I do notice it here on MN as well, much more than I did a couple of years ago.

shovetheholly · 17/02/2016 12:21

Yeah, stop bringing in evidence and shit like that, Jeanne. Jeez, can't a person just air a completely unfounded opinion based on absolutely nothing without being called out on it? Grin

Gender plays no role in society any more. That's why rape happens equally to men and women, why they earn the same for the same work, why equal numbers of men and women die from DV each year, and why we have such equal representation at the higher levels of the judiciary and politics, and why there's no such thing as men claiming an unearned and privileged access to positions of intellectual and institutional authority from which to speak.

WorraLiberty · 17/02/2016 12:21

Jeanne, posting a shit ton of research on a thread where people are chatting, then basically patting them on the head and telling them to go away and read it, is no different to mansplaining really is it?

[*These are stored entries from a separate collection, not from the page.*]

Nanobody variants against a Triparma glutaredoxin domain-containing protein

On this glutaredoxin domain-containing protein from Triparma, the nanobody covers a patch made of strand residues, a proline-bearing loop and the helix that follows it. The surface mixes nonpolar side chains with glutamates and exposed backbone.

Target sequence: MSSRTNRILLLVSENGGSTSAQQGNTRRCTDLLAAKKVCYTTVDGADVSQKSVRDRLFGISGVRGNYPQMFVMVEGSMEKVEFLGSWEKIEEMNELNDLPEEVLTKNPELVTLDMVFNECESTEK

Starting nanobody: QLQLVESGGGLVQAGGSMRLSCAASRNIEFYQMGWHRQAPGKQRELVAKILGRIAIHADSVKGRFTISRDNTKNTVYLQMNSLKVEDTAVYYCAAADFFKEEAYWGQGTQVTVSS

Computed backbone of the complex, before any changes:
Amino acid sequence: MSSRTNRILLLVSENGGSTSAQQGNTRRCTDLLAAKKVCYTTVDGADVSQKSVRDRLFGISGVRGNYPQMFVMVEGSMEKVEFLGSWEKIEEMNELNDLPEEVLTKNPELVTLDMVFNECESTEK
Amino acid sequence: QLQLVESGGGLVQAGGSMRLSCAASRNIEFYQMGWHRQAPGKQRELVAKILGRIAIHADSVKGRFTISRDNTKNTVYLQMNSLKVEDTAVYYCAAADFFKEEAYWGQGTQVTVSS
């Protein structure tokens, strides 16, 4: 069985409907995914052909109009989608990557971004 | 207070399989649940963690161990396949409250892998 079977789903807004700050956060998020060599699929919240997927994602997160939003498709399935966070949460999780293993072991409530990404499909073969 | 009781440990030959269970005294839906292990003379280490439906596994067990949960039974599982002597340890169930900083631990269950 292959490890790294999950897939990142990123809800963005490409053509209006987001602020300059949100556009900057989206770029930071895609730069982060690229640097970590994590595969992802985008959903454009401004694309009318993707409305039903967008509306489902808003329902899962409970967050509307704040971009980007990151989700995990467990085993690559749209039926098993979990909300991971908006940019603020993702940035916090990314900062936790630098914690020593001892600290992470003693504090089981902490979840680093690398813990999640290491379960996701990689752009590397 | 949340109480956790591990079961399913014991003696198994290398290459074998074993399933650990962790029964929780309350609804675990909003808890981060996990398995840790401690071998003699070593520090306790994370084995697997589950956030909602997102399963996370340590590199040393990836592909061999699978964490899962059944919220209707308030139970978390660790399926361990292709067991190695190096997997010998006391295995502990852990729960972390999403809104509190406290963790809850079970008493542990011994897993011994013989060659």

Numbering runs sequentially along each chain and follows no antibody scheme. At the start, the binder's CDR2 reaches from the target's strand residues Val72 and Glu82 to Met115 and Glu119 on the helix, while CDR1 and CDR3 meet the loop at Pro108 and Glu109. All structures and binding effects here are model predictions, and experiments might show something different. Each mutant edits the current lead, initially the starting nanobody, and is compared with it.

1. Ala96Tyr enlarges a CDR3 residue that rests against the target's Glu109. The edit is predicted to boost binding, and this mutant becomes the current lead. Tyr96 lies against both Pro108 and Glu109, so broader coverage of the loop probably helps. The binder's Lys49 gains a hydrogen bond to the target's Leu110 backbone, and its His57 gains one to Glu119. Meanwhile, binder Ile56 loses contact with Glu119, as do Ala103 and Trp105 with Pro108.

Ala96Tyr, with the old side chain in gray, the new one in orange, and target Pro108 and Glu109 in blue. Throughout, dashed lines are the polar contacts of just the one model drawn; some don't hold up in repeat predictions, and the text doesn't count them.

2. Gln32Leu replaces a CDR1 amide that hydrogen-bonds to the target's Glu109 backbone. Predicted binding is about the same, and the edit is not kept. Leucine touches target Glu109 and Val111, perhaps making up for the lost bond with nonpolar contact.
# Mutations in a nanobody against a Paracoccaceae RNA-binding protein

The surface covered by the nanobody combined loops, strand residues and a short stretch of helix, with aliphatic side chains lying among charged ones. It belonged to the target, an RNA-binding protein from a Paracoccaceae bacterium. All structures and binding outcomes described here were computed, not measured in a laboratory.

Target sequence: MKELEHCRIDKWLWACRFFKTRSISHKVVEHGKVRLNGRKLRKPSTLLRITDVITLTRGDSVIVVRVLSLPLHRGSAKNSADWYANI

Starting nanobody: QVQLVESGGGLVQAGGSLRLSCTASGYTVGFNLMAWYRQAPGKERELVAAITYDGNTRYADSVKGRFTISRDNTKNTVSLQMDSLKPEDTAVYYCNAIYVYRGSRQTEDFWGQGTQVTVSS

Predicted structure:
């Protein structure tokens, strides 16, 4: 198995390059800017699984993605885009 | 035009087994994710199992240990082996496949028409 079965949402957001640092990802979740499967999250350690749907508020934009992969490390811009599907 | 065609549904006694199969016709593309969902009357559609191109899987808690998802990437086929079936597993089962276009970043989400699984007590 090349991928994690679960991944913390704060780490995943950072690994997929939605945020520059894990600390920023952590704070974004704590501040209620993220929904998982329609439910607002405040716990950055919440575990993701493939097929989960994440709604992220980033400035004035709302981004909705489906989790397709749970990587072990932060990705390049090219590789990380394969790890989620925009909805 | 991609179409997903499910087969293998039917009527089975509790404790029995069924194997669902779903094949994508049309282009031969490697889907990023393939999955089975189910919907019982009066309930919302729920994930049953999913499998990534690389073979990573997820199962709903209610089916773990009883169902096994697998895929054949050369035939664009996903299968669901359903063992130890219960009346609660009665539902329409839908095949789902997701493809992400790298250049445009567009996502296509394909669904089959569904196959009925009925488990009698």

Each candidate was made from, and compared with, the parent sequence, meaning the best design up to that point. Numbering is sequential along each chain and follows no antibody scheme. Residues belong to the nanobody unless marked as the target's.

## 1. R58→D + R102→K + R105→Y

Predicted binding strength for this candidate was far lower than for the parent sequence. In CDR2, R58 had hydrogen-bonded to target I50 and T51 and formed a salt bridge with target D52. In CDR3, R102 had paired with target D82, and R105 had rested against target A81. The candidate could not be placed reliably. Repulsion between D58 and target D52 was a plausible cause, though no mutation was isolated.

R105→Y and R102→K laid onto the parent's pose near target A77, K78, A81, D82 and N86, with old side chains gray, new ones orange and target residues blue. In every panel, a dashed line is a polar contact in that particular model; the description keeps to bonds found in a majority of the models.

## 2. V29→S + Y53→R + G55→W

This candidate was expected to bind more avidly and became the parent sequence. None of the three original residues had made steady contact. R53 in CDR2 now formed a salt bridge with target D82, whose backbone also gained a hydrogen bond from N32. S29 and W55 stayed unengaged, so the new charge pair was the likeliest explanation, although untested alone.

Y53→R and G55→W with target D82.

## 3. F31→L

So if you happen to be female, you've proved that it's not gender specific.

But carry on with your sarcasm, as it's a tad more entertaining than expecting people to leave a thread and plough through a ton of research.

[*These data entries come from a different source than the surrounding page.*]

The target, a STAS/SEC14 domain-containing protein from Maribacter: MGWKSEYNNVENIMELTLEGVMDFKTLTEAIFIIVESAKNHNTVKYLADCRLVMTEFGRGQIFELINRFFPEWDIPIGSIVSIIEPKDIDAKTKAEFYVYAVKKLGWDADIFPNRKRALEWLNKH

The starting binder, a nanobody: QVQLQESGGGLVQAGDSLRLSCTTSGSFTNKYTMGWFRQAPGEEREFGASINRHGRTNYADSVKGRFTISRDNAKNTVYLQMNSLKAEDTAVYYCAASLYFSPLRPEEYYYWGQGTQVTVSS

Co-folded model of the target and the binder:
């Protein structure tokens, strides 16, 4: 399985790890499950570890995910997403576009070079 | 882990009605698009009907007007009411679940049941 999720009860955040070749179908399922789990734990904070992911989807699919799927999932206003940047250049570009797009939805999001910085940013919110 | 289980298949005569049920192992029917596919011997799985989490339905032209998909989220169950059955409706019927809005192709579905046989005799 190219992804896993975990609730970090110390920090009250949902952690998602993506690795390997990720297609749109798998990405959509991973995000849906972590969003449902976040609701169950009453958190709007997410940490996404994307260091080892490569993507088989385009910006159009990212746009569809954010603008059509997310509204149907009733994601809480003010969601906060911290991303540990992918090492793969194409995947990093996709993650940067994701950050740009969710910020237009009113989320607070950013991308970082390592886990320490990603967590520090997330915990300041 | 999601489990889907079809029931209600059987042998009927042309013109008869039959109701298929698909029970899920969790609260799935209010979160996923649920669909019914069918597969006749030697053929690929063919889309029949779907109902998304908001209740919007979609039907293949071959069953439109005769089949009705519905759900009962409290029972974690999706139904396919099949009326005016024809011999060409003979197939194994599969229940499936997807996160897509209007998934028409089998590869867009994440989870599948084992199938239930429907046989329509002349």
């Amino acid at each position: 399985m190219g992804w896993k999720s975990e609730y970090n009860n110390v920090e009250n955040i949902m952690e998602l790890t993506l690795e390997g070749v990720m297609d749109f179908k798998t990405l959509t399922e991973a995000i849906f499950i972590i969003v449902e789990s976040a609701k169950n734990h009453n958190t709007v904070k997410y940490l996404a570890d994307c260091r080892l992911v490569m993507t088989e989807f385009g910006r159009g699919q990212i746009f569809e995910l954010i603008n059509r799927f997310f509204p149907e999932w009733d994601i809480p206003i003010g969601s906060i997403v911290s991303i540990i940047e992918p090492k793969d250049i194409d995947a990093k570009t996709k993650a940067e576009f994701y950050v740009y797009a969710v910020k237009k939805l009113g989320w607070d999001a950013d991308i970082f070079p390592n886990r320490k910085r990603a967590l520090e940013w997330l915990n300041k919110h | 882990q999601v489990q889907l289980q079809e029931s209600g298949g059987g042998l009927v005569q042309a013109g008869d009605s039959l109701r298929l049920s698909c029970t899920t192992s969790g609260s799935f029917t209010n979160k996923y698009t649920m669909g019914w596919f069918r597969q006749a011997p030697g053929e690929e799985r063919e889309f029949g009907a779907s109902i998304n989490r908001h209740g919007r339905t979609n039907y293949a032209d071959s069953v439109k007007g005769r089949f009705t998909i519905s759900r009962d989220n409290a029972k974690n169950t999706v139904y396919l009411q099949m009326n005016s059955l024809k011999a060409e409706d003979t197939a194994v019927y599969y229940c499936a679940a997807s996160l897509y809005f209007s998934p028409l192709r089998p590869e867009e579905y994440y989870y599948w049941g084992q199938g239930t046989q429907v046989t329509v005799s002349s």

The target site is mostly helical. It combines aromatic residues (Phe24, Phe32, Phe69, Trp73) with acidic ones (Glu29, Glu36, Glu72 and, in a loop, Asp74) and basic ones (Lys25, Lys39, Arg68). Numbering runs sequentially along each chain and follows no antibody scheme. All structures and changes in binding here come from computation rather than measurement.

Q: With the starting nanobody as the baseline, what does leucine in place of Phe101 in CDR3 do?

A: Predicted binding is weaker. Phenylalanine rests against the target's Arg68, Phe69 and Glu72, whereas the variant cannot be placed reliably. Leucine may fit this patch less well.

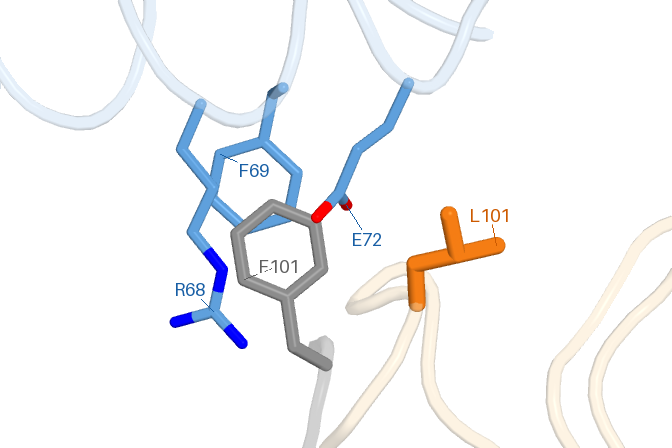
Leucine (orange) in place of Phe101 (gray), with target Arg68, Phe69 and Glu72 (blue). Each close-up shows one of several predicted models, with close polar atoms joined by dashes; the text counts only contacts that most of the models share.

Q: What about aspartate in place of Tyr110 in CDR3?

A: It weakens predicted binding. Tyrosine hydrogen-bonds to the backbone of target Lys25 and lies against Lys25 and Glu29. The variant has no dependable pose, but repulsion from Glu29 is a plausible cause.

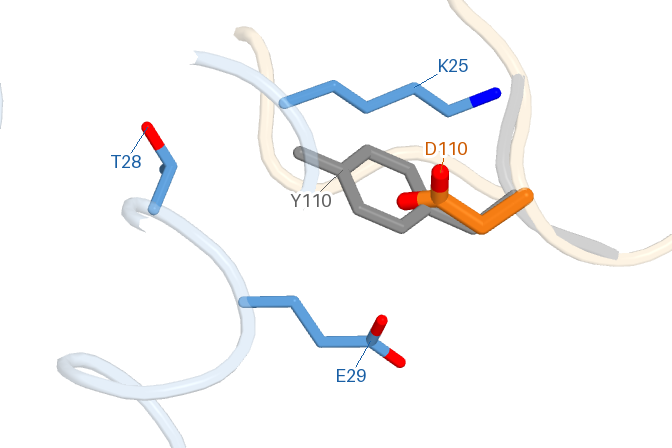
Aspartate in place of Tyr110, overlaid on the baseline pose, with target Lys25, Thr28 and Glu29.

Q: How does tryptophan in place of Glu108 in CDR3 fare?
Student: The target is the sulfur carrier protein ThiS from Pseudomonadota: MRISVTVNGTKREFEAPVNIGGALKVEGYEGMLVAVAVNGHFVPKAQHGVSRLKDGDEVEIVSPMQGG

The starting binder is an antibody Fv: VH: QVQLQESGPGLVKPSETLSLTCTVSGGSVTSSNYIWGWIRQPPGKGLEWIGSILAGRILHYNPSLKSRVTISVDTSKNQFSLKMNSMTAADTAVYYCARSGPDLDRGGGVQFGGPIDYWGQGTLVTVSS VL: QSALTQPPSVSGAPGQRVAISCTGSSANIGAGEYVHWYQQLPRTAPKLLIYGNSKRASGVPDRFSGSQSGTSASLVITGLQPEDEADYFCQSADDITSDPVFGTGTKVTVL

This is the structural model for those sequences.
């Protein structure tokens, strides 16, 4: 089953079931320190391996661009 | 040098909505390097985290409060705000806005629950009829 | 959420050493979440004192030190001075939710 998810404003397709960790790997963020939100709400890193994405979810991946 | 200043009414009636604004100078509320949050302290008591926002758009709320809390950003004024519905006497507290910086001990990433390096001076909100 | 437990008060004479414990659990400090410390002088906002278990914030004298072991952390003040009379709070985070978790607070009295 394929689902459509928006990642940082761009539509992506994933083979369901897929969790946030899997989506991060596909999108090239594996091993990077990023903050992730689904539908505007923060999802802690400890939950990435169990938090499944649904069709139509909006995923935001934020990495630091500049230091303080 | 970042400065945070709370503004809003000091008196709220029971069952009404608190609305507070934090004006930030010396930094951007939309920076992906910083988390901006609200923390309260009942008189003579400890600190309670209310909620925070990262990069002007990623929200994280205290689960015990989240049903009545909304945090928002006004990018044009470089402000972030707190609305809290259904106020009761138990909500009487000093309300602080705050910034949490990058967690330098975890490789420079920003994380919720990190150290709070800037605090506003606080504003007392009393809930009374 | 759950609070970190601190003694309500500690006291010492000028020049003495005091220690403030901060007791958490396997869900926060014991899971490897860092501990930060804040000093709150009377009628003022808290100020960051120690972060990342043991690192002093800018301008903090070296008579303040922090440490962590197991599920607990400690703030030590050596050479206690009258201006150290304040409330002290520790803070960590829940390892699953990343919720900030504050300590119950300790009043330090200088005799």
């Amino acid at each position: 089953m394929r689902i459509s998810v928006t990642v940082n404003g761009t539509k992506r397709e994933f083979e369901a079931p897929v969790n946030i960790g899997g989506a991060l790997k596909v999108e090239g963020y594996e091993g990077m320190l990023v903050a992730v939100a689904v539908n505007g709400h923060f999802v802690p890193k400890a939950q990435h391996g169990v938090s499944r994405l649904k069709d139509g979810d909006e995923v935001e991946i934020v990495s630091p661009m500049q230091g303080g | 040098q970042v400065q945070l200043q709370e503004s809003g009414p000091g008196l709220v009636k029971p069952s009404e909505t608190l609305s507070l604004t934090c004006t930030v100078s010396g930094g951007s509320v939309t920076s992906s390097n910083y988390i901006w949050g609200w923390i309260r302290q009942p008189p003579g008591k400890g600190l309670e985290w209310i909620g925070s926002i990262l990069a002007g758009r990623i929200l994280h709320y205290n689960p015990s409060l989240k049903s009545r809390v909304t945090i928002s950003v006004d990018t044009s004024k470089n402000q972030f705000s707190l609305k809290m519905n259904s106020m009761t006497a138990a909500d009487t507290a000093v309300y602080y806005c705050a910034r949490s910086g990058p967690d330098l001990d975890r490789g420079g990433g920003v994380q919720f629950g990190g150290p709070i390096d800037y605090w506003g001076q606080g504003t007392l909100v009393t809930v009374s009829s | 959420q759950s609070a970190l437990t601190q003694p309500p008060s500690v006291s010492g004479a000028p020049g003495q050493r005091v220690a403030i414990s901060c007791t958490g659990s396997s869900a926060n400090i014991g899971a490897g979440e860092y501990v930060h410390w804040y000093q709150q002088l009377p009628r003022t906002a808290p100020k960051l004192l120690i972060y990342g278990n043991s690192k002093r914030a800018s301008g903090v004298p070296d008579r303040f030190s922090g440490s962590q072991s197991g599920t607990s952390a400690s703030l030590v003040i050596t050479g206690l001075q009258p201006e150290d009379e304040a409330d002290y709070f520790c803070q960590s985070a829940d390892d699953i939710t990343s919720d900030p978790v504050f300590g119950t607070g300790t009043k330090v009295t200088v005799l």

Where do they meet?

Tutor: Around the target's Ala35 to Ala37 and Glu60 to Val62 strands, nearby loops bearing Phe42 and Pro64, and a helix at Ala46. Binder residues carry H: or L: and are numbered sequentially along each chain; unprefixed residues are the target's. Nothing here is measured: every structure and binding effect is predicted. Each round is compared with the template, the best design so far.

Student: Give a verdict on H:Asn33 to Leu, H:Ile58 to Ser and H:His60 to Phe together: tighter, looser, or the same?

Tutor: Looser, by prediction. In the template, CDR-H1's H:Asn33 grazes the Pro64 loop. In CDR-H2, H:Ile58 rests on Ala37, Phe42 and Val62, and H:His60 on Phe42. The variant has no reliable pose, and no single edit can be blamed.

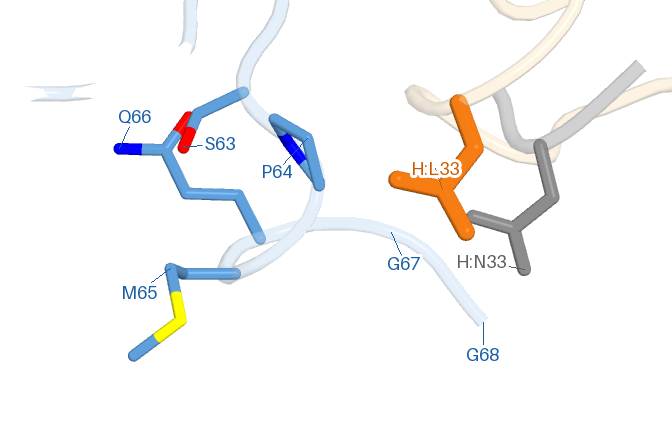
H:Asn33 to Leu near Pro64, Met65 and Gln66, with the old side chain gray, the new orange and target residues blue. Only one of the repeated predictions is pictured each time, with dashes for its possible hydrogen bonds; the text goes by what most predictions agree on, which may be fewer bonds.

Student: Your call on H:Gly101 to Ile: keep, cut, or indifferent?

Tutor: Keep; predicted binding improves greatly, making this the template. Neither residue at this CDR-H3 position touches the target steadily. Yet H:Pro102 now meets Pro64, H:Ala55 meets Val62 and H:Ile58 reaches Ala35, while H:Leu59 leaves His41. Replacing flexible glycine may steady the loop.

limitedperiodonly · 17/02/2016 12:21

My BIL mansplained childbirth to me. Neither of us had done it but he'd seen my sister do it.

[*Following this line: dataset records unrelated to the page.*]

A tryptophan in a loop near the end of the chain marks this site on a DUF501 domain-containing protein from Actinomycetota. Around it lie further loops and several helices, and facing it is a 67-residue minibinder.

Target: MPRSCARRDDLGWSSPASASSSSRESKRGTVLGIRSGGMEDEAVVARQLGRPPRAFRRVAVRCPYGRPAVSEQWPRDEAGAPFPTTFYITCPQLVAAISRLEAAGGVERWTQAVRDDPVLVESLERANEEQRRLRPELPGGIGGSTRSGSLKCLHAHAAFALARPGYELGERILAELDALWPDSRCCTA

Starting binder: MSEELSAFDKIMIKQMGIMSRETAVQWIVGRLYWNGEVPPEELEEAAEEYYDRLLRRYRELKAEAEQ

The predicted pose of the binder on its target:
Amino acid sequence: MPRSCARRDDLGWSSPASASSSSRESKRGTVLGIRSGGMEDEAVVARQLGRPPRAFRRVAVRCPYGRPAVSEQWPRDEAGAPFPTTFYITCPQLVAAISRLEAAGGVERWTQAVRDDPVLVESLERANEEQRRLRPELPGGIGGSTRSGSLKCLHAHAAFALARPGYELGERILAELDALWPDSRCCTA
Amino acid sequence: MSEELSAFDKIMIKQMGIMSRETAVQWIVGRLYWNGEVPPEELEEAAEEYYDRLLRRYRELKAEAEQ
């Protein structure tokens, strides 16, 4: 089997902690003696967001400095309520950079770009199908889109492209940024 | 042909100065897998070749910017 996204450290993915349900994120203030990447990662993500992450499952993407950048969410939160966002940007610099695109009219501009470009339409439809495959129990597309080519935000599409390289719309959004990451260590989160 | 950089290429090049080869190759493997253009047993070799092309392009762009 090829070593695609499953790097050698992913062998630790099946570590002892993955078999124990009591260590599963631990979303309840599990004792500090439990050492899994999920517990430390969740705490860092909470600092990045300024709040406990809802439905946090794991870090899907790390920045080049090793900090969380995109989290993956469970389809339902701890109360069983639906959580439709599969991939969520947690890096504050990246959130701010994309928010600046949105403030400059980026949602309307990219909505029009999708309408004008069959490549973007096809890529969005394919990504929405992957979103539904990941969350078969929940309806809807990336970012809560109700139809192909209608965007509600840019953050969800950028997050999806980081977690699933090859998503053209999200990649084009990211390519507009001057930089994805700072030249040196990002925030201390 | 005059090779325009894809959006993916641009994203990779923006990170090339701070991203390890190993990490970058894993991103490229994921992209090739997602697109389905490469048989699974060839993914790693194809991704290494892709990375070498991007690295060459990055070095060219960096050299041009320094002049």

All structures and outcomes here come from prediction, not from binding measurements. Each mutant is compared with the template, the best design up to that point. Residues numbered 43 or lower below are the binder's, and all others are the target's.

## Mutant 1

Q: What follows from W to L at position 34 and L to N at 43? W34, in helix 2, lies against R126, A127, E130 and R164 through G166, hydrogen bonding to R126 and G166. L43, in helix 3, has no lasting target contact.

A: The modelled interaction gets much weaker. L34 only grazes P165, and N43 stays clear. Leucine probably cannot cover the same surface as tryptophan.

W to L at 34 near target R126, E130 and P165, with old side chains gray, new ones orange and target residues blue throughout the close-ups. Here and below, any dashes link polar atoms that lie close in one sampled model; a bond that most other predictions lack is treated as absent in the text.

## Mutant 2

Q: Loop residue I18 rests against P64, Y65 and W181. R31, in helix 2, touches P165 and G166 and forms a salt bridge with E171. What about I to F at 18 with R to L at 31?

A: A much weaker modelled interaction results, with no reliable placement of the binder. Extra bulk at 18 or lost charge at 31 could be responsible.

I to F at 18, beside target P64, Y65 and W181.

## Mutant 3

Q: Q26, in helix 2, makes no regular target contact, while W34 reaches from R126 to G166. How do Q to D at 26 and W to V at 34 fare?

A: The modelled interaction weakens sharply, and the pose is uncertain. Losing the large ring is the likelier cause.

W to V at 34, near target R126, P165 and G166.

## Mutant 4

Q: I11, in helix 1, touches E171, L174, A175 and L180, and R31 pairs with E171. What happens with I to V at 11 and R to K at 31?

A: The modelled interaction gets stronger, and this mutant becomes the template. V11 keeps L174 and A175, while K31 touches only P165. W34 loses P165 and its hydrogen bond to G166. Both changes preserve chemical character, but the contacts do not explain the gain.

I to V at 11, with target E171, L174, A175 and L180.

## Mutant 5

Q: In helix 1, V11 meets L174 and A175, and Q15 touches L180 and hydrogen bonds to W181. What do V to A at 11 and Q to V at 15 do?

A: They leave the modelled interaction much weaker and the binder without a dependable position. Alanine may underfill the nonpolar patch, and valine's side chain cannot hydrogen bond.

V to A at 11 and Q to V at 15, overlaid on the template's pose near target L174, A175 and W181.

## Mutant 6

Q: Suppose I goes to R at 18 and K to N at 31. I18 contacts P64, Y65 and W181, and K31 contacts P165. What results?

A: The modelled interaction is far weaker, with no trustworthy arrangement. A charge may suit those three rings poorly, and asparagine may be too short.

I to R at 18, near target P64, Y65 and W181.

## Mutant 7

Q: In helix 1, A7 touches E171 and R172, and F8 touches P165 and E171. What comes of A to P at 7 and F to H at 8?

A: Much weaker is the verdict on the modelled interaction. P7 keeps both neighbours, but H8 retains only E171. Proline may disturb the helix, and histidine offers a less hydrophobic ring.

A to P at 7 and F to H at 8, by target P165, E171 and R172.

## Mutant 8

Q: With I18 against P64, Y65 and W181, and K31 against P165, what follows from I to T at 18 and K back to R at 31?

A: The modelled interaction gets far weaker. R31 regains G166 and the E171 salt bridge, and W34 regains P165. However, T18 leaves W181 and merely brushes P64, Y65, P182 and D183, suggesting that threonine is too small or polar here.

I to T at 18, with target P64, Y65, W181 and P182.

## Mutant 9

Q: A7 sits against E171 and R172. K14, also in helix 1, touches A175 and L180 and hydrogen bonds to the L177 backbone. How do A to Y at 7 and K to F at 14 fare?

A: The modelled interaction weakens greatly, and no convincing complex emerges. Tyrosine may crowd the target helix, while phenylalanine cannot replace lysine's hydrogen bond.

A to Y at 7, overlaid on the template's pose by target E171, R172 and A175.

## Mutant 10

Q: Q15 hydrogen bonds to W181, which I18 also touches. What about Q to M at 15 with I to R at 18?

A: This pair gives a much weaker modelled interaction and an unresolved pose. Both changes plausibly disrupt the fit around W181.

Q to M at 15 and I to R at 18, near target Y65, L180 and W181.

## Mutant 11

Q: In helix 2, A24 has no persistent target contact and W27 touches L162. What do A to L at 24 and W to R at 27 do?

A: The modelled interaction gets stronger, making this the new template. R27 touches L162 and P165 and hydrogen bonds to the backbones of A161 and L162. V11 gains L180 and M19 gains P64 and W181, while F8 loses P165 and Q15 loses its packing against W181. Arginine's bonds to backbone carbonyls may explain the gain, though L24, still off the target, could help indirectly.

manicinsomniac · 17/02/2016 12:28

Oh. I thought mansplaining meant having to explain things to men in words of one syllable! I mean, I knew it was offensive but I had it the wrong way around.

Maybe it's something that comes from both sexes around things which are stereotypically associated with that sex - so a woman might 'mansplain' to a man over things to do with parenting or the home and a man might 'mansplain' to a woman over things associated with business or technology.

Really wrong either way as it serves to validate the stereotypes but I don't think you can pin it down to one sex doing it only.